Moody’s, S&P and Fitch said they consider the restructuring a distressed debt exchange.

Transocean notes dip

Transocean’s 8% debentures due 2027 (Ca/CCC-) slipped ½ point in mostly light trading during the session, a source said.

The Vernier, Switzerland-based offshore driller’s notes were quoted at 74½ bid, nearly 2 points lower this week.

Bed Bath & Beyond up

Bed Bath & Beyond’s 5.165% senior notes due 2044 (Caa3/CCC) saw a bump of 2¾ points by the day’s end, going out at 20¾ bid, a market source said.

The bonds slid into the teens earlier in August.

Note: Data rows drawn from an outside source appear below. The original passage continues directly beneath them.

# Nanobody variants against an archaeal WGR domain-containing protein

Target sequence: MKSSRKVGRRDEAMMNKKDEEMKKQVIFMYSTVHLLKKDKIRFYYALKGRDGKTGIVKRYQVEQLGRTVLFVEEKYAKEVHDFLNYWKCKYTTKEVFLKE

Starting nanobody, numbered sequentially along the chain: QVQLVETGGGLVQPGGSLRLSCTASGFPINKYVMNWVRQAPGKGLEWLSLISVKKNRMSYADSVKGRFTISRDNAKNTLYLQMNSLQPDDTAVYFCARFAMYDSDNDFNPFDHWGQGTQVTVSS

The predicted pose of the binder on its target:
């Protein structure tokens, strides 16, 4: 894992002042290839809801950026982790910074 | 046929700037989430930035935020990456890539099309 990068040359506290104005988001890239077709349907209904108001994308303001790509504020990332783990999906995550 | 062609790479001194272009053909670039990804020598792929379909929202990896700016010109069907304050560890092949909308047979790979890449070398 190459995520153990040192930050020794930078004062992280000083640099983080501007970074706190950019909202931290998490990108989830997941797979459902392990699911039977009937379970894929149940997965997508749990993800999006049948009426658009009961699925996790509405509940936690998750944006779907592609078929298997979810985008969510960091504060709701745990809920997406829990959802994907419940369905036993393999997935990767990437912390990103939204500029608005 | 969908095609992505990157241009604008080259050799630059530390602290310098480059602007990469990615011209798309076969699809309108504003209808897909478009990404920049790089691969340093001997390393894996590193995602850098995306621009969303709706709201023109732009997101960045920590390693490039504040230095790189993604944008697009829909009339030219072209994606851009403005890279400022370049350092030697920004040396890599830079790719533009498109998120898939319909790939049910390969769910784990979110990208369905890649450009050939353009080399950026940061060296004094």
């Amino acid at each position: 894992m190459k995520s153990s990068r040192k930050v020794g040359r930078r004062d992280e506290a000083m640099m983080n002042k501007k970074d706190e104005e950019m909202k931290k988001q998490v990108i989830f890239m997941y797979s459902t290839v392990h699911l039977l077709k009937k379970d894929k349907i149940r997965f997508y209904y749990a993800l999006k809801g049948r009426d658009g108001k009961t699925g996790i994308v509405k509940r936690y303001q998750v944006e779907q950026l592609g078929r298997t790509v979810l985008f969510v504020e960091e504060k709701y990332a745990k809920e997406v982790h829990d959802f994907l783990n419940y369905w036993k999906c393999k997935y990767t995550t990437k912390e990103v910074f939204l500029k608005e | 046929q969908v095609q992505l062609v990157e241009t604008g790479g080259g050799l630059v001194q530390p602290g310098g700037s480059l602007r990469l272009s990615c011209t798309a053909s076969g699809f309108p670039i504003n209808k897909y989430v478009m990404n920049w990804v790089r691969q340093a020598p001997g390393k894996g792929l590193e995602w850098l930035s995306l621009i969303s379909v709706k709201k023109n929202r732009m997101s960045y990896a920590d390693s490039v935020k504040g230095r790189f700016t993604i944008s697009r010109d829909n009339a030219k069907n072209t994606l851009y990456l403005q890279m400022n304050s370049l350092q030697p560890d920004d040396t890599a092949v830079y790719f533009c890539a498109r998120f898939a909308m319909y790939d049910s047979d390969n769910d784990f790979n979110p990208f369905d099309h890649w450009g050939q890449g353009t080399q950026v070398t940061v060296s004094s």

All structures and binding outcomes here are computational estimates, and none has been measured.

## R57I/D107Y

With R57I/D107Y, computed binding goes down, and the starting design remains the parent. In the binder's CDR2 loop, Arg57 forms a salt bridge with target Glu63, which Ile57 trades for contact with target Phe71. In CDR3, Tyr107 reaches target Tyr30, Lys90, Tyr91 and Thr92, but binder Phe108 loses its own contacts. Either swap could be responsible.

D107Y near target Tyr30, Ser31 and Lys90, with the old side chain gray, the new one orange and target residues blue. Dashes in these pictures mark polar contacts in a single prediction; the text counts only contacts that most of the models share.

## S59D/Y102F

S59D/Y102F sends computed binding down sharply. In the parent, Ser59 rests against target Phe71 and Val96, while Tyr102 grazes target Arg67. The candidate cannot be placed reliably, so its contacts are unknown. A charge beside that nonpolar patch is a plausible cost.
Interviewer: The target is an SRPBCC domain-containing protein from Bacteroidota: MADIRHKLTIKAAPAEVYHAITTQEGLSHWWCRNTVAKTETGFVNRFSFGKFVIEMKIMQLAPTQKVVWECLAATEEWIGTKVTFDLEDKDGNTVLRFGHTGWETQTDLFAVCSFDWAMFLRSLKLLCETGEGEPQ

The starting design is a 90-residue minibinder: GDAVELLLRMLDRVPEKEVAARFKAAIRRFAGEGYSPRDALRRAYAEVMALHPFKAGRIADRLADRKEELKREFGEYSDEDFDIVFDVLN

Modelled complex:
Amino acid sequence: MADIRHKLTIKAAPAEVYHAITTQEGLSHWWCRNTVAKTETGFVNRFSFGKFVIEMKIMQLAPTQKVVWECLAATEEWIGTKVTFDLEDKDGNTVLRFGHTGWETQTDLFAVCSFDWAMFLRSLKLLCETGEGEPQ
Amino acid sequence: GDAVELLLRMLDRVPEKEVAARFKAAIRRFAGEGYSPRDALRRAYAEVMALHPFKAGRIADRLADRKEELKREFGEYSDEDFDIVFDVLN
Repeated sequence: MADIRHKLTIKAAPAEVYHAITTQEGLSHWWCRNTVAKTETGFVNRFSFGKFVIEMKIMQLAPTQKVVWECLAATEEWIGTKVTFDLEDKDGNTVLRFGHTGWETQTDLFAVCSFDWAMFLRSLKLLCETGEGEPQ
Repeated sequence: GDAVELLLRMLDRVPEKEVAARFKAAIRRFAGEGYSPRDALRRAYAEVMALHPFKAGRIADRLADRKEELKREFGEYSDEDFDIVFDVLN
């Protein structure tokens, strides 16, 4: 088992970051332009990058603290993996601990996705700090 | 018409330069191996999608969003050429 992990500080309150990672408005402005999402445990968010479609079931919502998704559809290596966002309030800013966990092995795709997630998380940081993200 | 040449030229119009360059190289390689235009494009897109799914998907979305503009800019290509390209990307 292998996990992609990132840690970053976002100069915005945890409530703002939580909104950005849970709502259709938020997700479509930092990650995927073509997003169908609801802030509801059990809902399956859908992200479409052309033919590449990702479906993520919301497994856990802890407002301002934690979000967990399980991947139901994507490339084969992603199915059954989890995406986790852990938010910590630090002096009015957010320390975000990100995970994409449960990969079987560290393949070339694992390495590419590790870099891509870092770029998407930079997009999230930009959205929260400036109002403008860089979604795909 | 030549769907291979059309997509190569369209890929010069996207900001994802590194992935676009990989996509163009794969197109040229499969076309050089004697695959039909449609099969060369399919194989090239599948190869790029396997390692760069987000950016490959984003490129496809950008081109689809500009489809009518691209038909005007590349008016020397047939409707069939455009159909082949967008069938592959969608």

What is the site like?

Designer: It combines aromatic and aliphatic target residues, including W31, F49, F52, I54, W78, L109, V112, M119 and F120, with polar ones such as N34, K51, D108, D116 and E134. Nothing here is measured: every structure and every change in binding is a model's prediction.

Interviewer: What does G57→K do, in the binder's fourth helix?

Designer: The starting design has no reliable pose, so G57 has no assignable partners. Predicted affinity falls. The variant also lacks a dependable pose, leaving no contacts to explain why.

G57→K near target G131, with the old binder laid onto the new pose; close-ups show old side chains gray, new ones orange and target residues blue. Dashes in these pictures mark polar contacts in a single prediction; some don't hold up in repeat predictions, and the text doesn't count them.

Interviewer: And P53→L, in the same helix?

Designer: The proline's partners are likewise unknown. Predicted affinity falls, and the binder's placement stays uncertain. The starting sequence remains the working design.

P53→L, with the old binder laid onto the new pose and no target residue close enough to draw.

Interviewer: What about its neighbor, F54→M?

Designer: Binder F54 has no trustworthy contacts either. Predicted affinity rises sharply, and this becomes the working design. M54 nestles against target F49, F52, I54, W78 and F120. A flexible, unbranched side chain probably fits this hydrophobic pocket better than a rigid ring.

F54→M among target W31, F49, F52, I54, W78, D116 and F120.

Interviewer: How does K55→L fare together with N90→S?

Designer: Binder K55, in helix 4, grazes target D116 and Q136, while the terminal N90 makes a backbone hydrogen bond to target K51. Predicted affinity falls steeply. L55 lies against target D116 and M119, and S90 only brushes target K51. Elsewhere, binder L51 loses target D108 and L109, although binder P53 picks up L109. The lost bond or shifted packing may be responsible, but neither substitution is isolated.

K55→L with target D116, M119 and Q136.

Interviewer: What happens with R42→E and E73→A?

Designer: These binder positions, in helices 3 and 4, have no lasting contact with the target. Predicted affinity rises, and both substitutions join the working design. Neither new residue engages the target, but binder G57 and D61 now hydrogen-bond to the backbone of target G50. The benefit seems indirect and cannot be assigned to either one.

The Union, N.J.-based home products retailer on Wednesday announced strategic changes, including that it secured more than $500 million of new financing and plans a potential offering of up to 12 million shares of common stock.

Bed Bath & Beyond also reported it has identified 150 lower-producing stores for closure, intends to exit three of its nine labels and that it is in the early phase of the search process for a new chief executive officer.

The retailer announced the ouster of its previous CEO and other senior leadership changes in June.

Bed Bath & Beyond plans to release second-quarter results on Sept. 29.

Distressed August returns

S&P U.S. High Yield Corporate Distressed Bond index one-day total returns remained soft on Tuesday at minus 0.71% but improved from minus 0.9% on Monday.

Month-to-date total returns hit negative numbers on Tuesday at minus 0.16%, down from 0.55% on Monday.

Year-to-date total returns dropped to minus 20.79% on Tuesday from minus 20.23% on Monday.